Fog again, starting out the morning, and hanging around making the sky white and the trees muffled to the eye. It's odd because there is a gentle breeze and usually if fog lasts this long into the morning, there is not a breath stirring. Jets overhead recall the long rolling thunders of yesterday, rumbling most of the day as a long curving front of cooler air moved down from the north and tried to bring us winter. It is cooler but not winter yet, and it's supposed to be warmer again tomorrow. I saw this morning that the Panhandle had weather near freezing, reminding me how big Texas is to have so many varieties of climate, a source of amazement not only for me but for many in other places not familiar with such a vast landscape.

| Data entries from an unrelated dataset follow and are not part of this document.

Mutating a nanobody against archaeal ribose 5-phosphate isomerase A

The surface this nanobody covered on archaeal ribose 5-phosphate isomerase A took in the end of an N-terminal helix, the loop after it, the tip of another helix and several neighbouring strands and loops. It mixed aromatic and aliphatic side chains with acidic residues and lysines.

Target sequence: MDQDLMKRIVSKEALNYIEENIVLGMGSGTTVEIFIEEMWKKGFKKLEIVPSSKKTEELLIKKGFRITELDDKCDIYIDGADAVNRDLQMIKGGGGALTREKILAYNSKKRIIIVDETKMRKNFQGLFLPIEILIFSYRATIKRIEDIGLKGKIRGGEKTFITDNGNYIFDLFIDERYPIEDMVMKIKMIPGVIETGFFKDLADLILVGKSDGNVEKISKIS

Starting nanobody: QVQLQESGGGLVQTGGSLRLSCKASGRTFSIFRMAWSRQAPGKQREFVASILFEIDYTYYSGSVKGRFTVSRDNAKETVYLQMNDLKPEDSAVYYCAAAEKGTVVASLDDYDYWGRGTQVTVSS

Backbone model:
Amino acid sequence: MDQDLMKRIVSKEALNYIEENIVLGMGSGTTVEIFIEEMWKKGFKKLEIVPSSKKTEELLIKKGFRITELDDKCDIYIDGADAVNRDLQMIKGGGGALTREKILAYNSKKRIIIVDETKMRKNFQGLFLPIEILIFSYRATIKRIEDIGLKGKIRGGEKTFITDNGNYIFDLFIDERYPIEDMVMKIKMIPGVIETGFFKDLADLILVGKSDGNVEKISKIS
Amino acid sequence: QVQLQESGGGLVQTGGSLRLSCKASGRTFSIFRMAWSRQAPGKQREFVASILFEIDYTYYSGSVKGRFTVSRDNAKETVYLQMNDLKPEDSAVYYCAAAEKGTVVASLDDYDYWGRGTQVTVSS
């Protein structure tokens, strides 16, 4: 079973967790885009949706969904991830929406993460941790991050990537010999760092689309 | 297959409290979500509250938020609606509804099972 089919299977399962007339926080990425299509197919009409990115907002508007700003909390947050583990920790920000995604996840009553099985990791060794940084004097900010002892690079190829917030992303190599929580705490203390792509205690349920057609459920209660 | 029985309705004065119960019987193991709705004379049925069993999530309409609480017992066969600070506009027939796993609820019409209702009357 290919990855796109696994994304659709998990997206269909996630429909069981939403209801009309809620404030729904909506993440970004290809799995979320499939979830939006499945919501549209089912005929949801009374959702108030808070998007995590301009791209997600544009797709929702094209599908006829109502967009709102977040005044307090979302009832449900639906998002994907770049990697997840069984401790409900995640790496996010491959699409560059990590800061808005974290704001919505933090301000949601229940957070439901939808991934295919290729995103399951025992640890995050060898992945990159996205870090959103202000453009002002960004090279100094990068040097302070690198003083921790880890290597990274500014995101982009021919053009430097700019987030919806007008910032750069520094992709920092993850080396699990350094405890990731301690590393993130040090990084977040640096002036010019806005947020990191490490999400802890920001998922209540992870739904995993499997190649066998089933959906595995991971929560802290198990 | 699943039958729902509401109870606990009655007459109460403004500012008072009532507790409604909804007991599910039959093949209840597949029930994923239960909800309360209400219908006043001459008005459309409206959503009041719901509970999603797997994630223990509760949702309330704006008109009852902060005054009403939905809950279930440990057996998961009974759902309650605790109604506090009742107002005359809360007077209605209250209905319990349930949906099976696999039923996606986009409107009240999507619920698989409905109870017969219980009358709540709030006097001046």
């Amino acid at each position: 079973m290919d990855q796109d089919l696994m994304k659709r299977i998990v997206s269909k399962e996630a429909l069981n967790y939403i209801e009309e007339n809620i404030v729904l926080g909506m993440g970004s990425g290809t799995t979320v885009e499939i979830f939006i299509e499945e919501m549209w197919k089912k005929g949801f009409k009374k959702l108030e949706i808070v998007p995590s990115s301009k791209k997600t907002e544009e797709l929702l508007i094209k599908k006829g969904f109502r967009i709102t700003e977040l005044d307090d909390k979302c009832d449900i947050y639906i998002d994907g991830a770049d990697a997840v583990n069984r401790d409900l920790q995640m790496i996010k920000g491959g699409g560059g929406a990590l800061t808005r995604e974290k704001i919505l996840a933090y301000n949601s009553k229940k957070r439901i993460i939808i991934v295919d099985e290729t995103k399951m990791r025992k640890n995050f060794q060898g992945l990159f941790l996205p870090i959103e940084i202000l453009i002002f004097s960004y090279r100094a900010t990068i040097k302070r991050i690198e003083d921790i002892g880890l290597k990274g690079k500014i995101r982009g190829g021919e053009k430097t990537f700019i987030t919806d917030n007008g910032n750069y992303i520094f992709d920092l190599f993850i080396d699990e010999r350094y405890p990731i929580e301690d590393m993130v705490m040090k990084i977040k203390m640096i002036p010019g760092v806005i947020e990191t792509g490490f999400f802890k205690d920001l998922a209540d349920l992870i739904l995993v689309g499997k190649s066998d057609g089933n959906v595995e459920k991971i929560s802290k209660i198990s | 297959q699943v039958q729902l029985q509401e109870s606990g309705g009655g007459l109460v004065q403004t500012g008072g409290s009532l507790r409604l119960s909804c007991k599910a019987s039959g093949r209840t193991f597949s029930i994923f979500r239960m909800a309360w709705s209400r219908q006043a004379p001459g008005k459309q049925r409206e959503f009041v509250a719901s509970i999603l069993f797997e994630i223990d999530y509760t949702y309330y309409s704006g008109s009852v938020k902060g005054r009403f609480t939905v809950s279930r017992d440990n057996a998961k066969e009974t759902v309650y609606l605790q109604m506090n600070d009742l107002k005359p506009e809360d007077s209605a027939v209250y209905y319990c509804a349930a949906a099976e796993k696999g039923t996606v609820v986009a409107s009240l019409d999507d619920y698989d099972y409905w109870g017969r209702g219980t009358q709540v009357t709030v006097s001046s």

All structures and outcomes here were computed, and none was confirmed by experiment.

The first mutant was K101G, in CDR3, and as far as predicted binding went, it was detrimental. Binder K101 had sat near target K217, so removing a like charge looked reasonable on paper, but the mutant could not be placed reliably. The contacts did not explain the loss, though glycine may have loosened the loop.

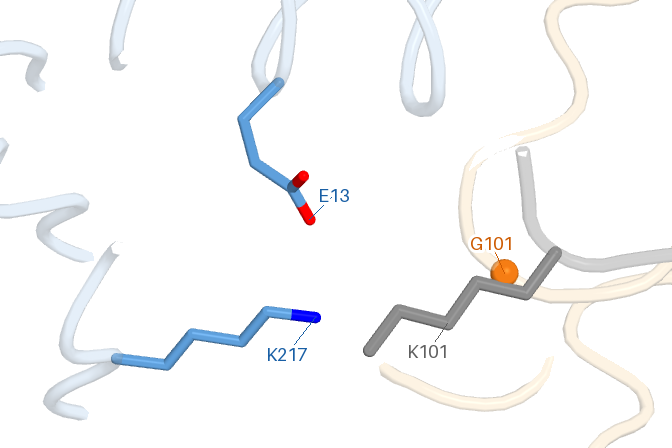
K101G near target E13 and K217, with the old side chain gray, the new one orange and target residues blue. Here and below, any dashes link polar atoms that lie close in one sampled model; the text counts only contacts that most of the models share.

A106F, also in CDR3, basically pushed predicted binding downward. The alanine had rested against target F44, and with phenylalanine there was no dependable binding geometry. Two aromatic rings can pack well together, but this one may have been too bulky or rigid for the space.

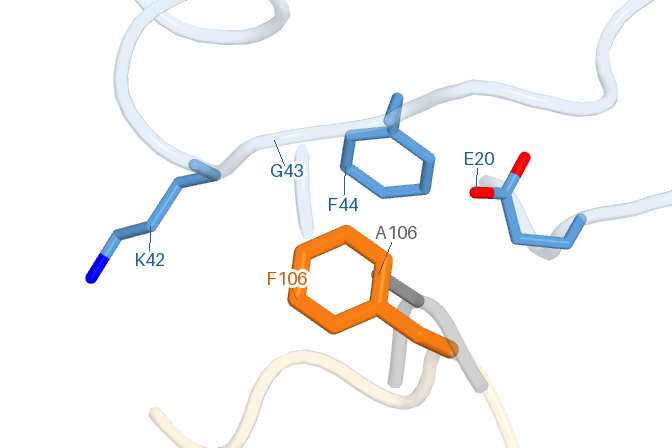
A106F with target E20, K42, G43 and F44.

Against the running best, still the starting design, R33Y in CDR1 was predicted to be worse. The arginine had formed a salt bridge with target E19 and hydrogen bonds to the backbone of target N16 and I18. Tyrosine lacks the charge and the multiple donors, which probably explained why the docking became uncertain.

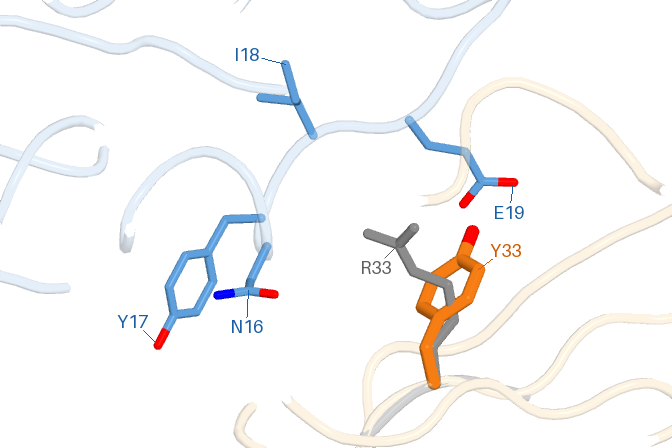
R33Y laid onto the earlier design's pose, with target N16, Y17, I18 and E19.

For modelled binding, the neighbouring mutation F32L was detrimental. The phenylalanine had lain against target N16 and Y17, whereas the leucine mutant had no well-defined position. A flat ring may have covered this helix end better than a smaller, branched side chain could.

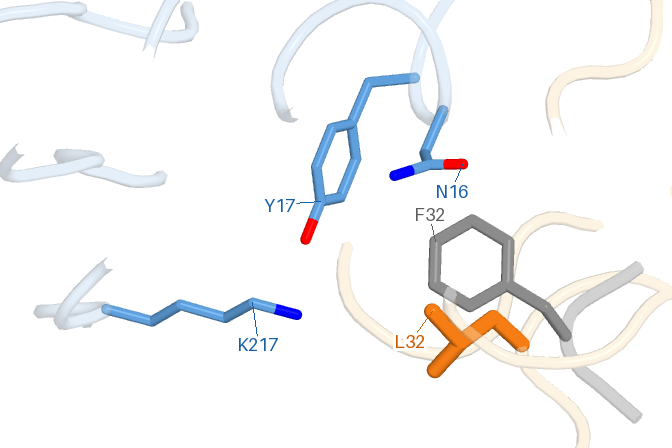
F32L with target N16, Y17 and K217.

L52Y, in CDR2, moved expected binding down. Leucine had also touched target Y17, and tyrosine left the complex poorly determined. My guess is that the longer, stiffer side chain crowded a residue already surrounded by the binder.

Yesterday I learned to make a little wreath of folded paper. I was amazed at how simple it was to do, the shapes and the putting together, of course it was only simple after I did it every wrong way there was to do it <chuckle> but once I got the idea, it was like the proverbial lightbulb, the comprehension clicked on just like that! Now what I want to know is who figured out how to make it, how did they come up with something that would fit together like that and make such a lovely thing out of scraps. I have seen complicated origami, and while impressive, it somehow doesn't amaze me the way a very simple pattern can be used in a variety of ways to make something so elegant. Anyway, while I slept last night, I dreamed of origami stars and wreaths being folded by thousands of hands, people were sitting on porches, in parks, even in palaces folding up paper. At red lights people were making little stars, at school kids were making wreaths of old punch cards, origami cranes flew across the cafeteria, even the guys in suits were standing on the corner were folding up paper from their briefcases while waiting for a taxi. I guess my brain was innundated by folded paper and just had to process it somehow! And when I looked for a poem this morning, what should I find . . .
Little God Origami
The number of corners in the soul can’t
compare with the universe’s dimensions folded
neatly into swans. Into the soul’s
space, one word on a thousand pieces
of paper the size of cookie fortunes falls
from the heavens. At last, the miracle
cure, you cry, pawing at scraps that twirl
like seed-pod helicopters. Alas, the window
to your soul needs a good scrubbing, so
the letters doodle into indecipherables just
like every remedy that has rained
down through history, and you realize in
your little smog of thought that death
will simply be the cessation of asking, a thousand
cranes unfolding themselves and returning to the trees.
Stefi Weisburd
Fold up your day's joy and fling it to the heavens! Perhaps it will rain down when you need it, and make you smile!